Children of Light
- First edition cover
- Author: Robert Stone
- Language: English
- Genre: Fiction
- Publisher: Alfred A. Knopf
- Publication date: 1986
- Publication place: United States
- Media type: Print (hardback & paperback)
- Pages: 258
- ISBN: 0-394-52573-6
- OCLC: 12974687
- Dewey Decimal: 813.54
- LC Class: PS3569.T6418 C5 1986
- Preceded by: A Flag for Sunrise
- Followed by: Outerbridge Reach

= Children of Light =

1986 novel by Robert Stone

Children of Light is the fourth published novel by U. S. writer Robert Stone. It was published in 1986.

==Background==
In the front matter of the published version of the novel, Stone acknowledges that during the writing of this novel he received assistance from the National Endowment for the Arts and a residency at the Villa Serbelloni.

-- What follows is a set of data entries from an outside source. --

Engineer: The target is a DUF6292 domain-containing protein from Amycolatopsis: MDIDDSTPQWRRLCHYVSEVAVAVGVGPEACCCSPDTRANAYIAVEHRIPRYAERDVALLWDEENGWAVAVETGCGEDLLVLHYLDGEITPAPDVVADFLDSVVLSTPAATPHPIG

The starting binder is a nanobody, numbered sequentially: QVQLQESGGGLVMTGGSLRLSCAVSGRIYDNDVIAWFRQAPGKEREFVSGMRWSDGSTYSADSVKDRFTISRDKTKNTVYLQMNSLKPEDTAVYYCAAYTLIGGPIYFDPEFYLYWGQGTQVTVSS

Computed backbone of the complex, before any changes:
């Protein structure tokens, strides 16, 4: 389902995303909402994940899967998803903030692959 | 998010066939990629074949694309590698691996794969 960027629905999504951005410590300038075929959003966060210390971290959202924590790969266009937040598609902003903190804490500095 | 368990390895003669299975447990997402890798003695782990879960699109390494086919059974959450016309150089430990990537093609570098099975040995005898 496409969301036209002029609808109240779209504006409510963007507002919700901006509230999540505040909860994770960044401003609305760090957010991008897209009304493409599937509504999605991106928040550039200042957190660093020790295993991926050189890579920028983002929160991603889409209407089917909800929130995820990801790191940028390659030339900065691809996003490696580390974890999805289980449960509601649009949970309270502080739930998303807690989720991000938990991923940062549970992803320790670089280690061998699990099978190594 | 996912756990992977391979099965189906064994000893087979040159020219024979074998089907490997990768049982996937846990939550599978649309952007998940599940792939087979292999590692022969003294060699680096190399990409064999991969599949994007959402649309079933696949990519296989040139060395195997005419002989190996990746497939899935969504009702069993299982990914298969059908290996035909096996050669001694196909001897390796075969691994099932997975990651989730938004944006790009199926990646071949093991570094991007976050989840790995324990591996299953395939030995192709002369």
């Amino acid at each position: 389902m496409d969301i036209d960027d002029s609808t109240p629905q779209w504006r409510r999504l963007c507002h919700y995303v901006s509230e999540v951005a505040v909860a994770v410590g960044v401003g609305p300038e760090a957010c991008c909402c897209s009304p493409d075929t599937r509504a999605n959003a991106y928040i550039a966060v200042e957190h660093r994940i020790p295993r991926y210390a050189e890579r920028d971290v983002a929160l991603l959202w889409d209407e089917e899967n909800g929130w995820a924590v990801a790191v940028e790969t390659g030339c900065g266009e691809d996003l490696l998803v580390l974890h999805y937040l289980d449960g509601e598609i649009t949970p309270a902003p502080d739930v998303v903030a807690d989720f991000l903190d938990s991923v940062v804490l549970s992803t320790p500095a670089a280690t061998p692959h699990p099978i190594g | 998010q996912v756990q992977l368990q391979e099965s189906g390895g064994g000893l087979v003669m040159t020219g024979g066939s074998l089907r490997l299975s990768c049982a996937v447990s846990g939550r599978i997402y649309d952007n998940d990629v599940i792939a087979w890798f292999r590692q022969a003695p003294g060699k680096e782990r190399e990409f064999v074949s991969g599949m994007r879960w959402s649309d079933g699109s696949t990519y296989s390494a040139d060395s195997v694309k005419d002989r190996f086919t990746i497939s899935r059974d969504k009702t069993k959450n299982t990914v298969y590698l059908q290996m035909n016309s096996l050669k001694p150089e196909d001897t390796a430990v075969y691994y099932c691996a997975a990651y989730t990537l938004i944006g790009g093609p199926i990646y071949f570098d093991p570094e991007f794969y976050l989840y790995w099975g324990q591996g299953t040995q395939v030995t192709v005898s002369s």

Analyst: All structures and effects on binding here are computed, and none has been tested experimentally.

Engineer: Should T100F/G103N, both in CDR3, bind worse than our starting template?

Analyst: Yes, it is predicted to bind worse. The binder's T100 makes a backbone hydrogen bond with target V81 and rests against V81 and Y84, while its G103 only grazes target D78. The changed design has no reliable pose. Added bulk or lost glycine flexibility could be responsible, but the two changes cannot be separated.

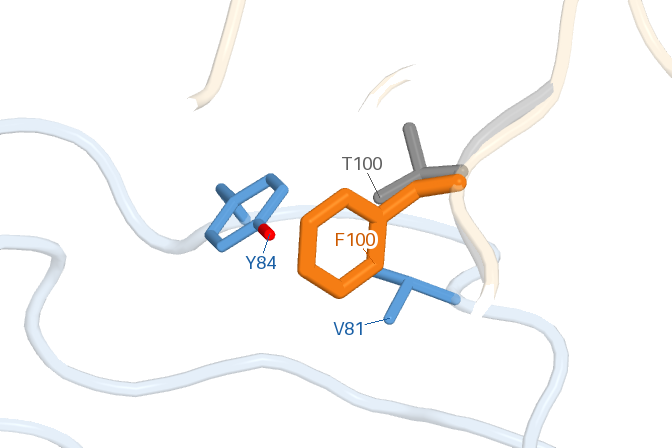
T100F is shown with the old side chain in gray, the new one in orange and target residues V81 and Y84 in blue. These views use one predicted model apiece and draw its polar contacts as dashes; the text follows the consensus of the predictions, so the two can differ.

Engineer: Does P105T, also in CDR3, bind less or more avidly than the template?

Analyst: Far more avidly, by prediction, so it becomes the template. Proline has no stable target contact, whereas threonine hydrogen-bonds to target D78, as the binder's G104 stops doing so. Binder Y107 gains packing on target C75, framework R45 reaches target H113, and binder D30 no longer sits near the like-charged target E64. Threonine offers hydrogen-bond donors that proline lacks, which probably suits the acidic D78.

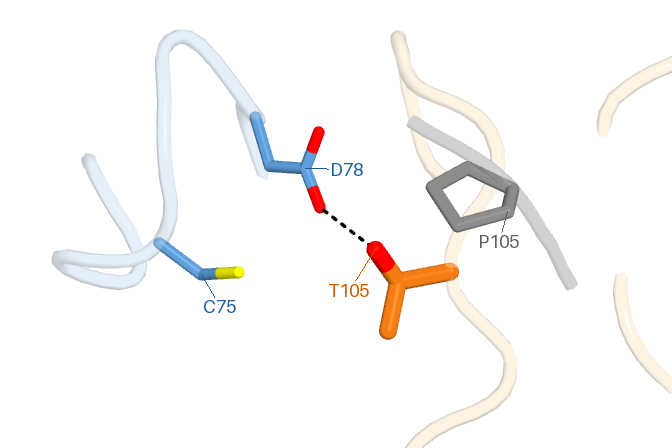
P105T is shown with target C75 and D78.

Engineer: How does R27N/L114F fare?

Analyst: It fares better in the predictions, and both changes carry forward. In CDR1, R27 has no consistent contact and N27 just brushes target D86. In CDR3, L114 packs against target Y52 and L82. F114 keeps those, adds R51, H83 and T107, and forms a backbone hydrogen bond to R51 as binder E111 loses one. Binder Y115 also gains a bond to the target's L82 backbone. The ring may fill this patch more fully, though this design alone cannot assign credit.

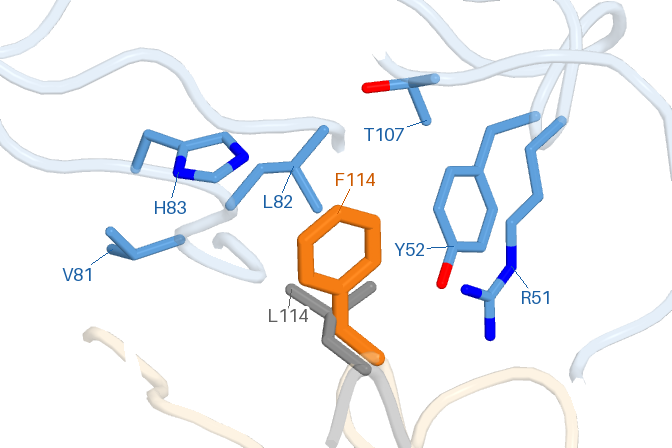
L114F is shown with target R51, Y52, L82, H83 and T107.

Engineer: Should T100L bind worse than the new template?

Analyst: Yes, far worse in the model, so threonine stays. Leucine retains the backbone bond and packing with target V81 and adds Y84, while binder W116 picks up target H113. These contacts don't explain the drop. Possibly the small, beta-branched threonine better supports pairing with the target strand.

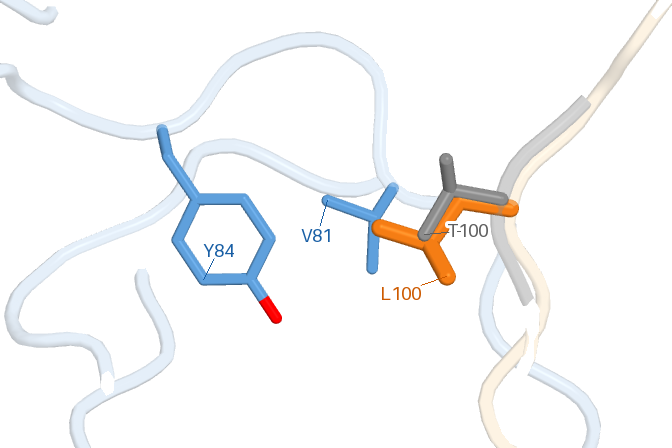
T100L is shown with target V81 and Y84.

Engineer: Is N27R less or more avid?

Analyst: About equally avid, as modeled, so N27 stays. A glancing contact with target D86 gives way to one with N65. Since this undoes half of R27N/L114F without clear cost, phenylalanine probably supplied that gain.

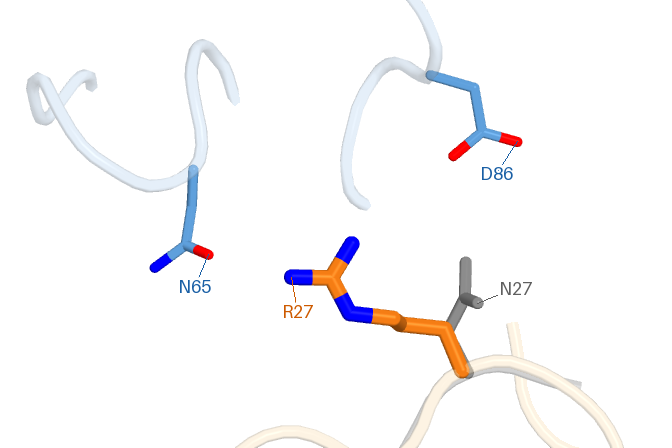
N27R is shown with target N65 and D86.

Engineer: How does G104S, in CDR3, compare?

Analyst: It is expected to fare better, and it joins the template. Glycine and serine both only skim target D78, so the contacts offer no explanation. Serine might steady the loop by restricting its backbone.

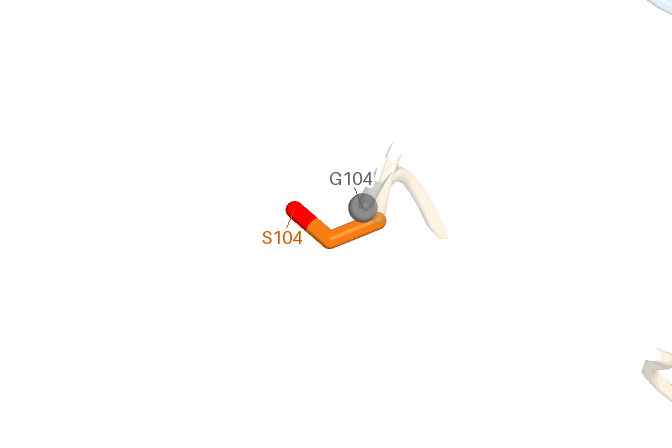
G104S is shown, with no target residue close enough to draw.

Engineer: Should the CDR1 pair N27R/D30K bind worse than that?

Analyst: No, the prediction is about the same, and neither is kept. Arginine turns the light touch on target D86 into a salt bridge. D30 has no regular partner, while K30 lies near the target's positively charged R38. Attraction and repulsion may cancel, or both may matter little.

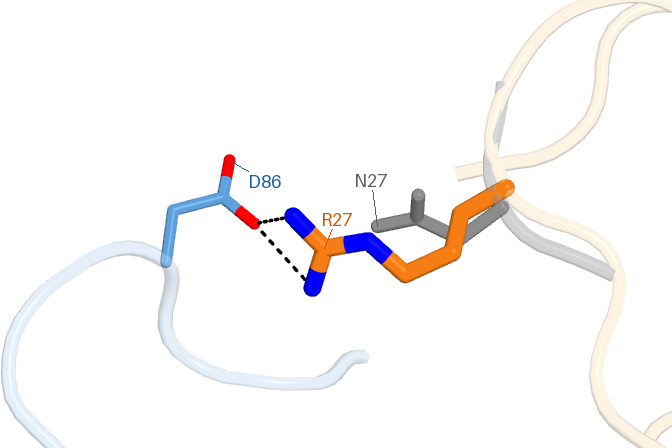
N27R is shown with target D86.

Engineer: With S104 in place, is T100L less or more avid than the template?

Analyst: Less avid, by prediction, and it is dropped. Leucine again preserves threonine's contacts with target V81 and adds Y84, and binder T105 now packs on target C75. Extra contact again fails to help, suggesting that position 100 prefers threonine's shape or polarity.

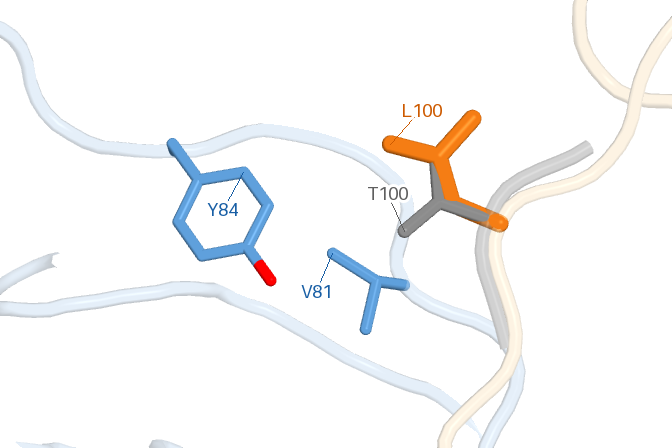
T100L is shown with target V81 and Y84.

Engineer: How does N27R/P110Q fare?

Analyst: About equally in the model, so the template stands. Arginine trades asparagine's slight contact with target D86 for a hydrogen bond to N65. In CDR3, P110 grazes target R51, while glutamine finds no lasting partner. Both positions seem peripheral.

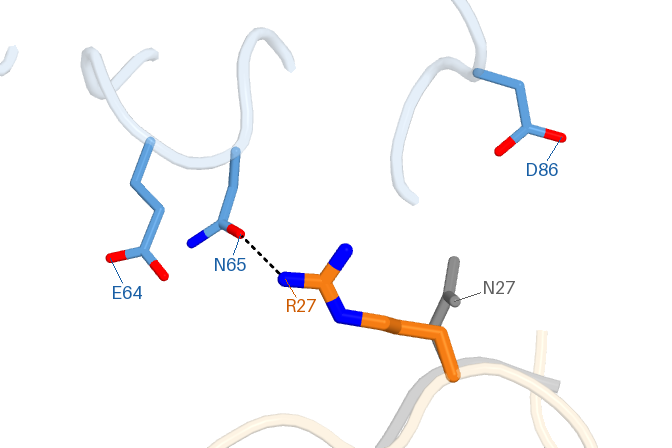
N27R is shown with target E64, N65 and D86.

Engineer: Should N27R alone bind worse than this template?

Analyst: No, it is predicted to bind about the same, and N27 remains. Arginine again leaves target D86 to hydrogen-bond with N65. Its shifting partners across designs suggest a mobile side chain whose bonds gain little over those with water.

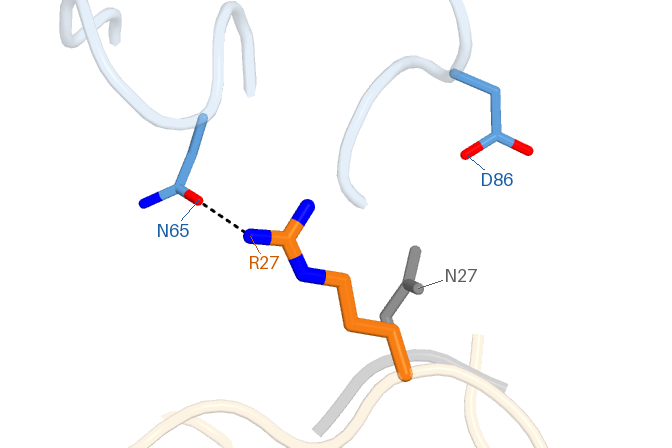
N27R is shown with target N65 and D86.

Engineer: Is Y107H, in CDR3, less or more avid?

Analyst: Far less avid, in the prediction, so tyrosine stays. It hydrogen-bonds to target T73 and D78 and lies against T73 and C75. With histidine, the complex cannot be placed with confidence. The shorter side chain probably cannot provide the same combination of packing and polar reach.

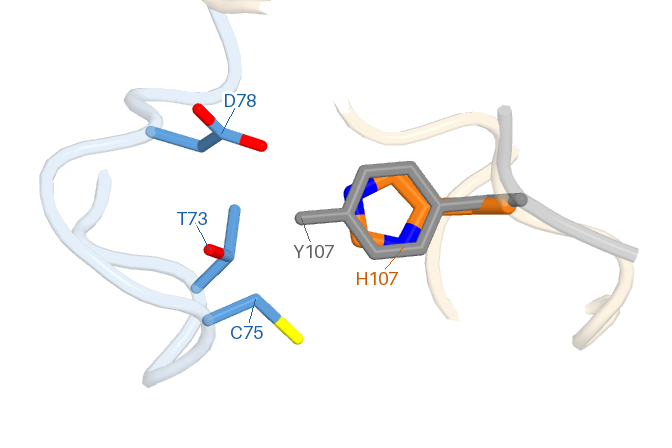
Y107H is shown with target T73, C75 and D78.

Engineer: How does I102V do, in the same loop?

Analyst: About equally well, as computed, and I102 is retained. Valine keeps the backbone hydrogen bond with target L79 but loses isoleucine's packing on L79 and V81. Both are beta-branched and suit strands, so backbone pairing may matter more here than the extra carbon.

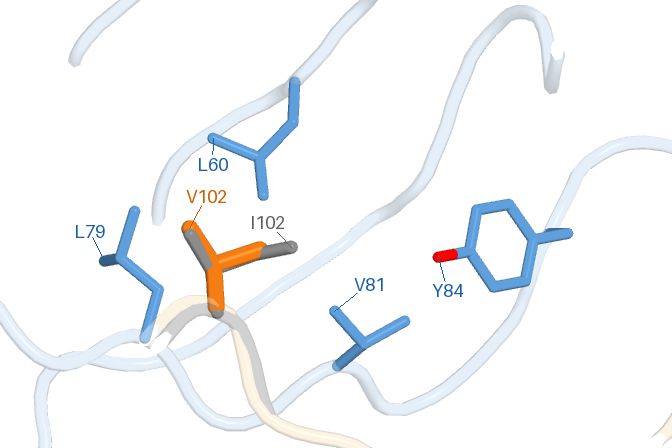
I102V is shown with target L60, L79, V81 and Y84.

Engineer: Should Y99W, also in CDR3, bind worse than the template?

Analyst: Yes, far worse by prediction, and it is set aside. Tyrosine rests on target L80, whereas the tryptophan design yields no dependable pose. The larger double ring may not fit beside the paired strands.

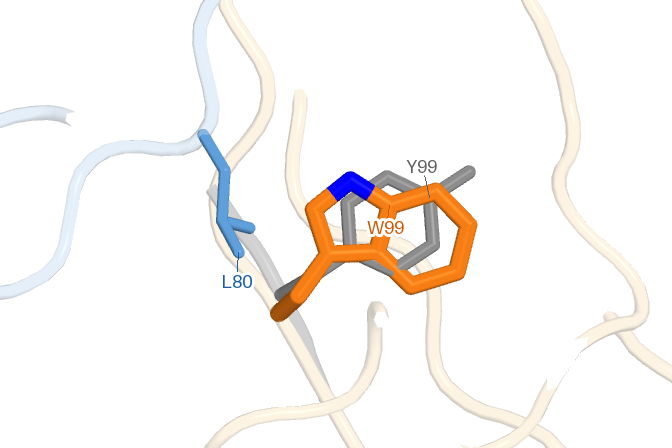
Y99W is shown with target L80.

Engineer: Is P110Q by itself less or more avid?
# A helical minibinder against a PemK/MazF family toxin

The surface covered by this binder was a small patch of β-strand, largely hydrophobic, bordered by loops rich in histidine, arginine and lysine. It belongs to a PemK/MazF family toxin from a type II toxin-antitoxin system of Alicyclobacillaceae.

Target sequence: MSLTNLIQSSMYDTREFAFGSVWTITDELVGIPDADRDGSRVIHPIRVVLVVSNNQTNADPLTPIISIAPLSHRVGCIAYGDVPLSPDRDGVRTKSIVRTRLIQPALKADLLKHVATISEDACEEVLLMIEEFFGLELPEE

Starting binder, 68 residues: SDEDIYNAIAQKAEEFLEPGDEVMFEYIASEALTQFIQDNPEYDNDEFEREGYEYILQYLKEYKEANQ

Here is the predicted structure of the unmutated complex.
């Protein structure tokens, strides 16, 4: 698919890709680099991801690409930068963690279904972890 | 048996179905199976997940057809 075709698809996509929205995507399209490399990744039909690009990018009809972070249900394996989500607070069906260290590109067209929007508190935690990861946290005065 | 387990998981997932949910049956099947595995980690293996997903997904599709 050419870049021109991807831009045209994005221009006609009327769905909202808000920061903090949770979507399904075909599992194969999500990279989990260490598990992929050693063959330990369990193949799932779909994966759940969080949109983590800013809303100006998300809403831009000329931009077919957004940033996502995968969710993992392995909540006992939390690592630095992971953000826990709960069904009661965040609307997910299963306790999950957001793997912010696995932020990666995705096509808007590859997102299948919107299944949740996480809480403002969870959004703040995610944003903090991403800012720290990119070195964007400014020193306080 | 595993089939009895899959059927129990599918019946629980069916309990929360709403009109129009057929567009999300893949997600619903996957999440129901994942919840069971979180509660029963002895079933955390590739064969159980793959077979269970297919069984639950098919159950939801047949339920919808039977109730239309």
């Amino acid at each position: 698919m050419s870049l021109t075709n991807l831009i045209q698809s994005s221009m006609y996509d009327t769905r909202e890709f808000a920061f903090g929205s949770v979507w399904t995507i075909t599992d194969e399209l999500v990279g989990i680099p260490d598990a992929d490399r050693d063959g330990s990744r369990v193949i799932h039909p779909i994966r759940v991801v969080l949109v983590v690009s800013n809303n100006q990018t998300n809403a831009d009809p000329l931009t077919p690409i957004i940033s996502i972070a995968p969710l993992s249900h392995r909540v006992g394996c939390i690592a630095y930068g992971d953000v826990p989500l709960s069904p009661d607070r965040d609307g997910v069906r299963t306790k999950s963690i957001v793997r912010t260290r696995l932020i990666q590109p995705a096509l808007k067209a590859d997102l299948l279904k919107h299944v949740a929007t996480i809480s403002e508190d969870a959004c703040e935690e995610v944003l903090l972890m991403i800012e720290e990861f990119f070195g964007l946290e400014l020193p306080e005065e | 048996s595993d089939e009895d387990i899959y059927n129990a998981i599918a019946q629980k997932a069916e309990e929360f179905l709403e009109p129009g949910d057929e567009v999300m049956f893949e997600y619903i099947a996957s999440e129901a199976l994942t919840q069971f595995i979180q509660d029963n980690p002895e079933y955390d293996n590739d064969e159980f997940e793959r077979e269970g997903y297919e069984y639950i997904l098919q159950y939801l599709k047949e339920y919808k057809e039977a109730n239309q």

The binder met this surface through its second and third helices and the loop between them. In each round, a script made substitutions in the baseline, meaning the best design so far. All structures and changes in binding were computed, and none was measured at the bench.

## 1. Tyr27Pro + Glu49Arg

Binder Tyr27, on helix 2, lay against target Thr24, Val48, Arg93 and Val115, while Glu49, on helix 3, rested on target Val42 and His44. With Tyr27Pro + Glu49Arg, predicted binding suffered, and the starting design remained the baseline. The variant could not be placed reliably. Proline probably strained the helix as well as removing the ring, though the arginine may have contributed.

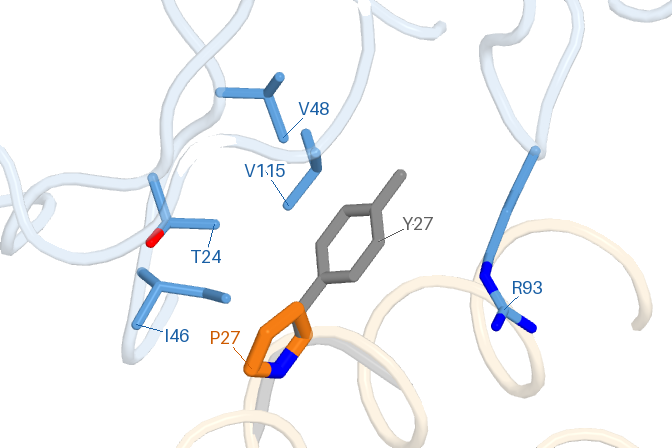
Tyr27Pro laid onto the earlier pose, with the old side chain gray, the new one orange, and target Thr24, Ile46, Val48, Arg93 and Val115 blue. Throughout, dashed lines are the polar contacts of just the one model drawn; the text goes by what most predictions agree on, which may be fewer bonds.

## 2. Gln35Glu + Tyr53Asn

Portions of this novel were originally published in Esquire, The Paris Review, Playboy, and TriQuarterly.

==Synopsis==
The story tracks the lives of Gordon Walker, a failed playwright in his 40s and modestly successful screenwriter-actor, and his old flame Lee Verger, the stage name of Lu Anne Bourgeois Morgen, a successful actress who has paranoid schizophrenia. Gordon, an alcoholic drug addict whose second wife has just left him, goes on location to Mexico where they're filming Walker's screenplay which is an adaptation of Kate Chopin's The Awakening that Lu Anne is starring in. Walker discovers that she has gone off of her medication in an attempt to more fully embody her character.